De manière surprenante, les fourmis saines sont capables de reconnaître une infection et s’empressent de transporter le congénère infecté le plus loin possible de la colonie. En voici la raison : le champignon présent à l’intérieur de l’insecte va percer sa cuticule et former une fructification (un sporophore) permettant la dissémination des spores (l’équivalent de semences) à l’extérieur. Ces spores produites en grandes quantités sont à l’origine de nouvelles infections lorsqu’elles rencontrent un nouvel hôte.
Bien que spectaculaire, ce n’est pas la seule « manipulation comportementale » connue d’un hôte par un champignon. On peut citer des cas de contrôle du vol de mouches ou de cigales, si bien que l’insecte devient un vecteur mobile pour disséminer largement et efficacement les spores fongiques dans l’environnement. Les mécanismes moléculaires qui supportent le contrôle du comportement des fourmis commencent seulement à être percés, ils sont complexes et semblent faire intervenir un cocktail de toxines et d’enzymes.
La bonne nouvelle est que le scénario d’un saut d’hôte de l’insecte à l’homme est peu crédible, même si ce phénomène est assez fréquent chez les champignons. C’est le cas avec des organismes fongiques initialement parasites d’arthropodes qui se sont finalement spécialisés comme parasites d’autres champignons.
La principale raison est que l’expansion à un nouvel hôte concerne préférentiellement un organisme proche de l’hôte primaire. Il est clair dans notre cas que l’humain et l’insecte ne constituent pas des taxons phylogénétiques rapprochés. Il existe aussi des différences physiologiques majeures, ne serait-ce que la complexité du système immunitaire ou la température du corps, qui constituent un obstacle sans doute infranchissable pour une adaptation du champignon Ophiocordyceps. Un autre facteur favorisant des sauts d’hôte réussis concerne une zone de coexistence par des préférences d’habitat qui se chevauchent au moins partiellement. Là encore on peut estimer que les insectes et les humains ne partagent pas de façon répétée et rapprochée les mêmes micro-niches écologiques, ce qui écarte l’hypothèse d’un saut d’Ophiocordyceps à l’Homme.
Une fois écartée la menace imminente de la zombification massive, il n’en demeure pas moins que les infections fongiques ont été identifiées par les scientifiques comme un danger de plus en plus préoccupant. Lors des dernières décennies, un nombre croissant de maladies infectieuses d’origine fongique a été recensé que ce soit chez les animaux ou chez les plantes cultivées et sauvages.
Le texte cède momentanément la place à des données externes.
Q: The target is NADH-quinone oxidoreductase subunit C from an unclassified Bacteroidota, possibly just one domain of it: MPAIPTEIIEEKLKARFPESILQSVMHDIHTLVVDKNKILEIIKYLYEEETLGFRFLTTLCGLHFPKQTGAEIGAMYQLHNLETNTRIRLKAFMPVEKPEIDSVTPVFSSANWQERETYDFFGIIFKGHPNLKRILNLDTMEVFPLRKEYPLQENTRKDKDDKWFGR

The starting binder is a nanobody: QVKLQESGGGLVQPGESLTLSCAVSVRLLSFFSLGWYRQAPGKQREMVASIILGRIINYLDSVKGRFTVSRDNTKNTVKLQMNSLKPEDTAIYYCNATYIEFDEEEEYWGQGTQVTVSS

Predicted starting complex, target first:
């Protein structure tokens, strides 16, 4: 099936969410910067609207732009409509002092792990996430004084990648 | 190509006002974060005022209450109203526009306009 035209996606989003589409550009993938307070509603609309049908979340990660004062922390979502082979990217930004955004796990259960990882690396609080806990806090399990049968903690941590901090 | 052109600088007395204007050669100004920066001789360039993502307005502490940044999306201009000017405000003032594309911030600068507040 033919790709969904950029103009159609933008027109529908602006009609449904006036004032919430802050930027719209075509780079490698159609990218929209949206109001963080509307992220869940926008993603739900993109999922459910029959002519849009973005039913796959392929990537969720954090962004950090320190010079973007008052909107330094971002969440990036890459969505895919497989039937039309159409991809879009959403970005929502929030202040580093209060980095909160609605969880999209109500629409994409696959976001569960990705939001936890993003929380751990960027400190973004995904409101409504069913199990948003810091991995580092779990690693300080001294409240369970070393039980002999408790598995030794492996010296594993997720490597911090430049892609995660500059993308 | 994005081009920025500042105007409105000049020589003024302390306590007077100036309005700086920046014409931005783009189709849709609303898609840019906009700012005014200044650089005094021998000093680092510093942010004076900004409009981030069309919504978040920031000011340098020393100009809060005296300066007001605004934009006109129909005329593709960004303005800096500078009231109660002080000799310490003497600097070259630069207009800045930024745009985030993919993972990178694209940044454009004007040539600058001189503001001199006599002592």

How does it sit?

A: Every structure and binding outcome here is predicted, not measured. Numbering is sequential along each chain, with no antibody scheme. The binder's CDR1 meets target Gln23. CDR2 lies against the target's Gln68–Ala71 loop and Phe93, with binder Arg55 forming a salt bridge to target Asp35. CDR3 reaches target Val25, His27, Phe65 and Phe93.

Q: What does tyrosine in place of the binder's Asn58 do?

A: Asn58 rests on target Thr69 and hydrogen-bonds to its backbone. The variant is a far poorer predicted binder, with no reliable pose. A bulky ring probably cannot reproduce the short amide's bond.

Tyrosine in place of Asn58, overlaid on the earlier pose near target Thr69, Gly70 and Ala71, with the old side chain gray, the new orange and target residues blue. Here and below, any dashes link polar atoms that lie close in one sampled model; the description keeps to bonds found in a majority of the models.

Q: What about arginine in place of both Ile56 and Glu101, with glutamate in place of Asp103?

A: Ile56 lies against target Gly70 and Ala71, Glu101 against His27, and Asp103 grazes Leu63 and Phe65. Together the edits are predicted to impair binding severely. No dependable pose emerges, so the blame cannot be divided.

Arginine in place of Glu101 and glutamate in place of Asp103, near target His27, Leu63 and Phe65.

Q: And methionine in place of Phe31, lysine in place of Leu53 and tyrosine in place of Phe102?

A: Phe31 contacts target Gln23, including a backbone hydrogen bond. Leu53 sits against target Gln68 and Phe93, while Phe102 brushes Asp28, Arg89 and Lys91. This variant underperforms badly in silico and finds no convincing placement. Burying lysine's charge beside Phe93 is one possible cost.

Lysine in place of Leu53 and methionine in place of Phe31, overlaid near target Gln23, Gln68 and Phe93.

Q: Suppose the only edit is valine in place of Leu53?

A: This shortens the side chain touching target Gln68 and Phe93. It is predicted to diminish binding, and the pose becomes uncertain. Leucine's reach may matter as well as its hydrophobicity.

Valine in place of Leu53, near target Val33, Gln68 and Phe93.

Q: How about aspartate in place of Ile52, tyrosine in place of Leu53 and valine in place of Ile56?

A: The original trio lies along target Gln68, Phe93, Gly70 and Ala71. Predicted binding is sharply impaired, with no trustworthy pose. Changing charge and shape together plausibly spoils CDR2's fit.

L’inquiétude est telle que Sarah Gurr, pathologiste végétal à l’Université d’Oxford, a co-signé un commentaire dans la revue Nature en 2023 qui fait figure d’avertissement. Elle met en garde contre l’impact « dévastateur » que les maladies fongiques des cultures auront sur l’approvisionnement alimentaire mondial si les agences du monde entier ne s’unissent pas pour trouver de nouveaux moyens de combattre l’infection. À l’échelle de la planète, les pertes provoquées par des infections fongiques sont estimées chaque année entre 10 et 23 % des récoltes, malgré l’utilisation généralisée d’antifongiques. Pour cinq cultures fournissant des apports caloriques conséquents, à savoir le riz, le blé, le maïs, le soja et les pommes de terre, les infections provoquent des pertes qui équivalent à une quantité de nourriture suffisante pour fournir 2 000 calories par jour de quelque 600 millions à 4 milliards de personnes pendant un an. La sécurité alimentaire s’apprête donc à faire face à des défis sans précédent car l’augmentation de la population se traduit par une hausse de la demande.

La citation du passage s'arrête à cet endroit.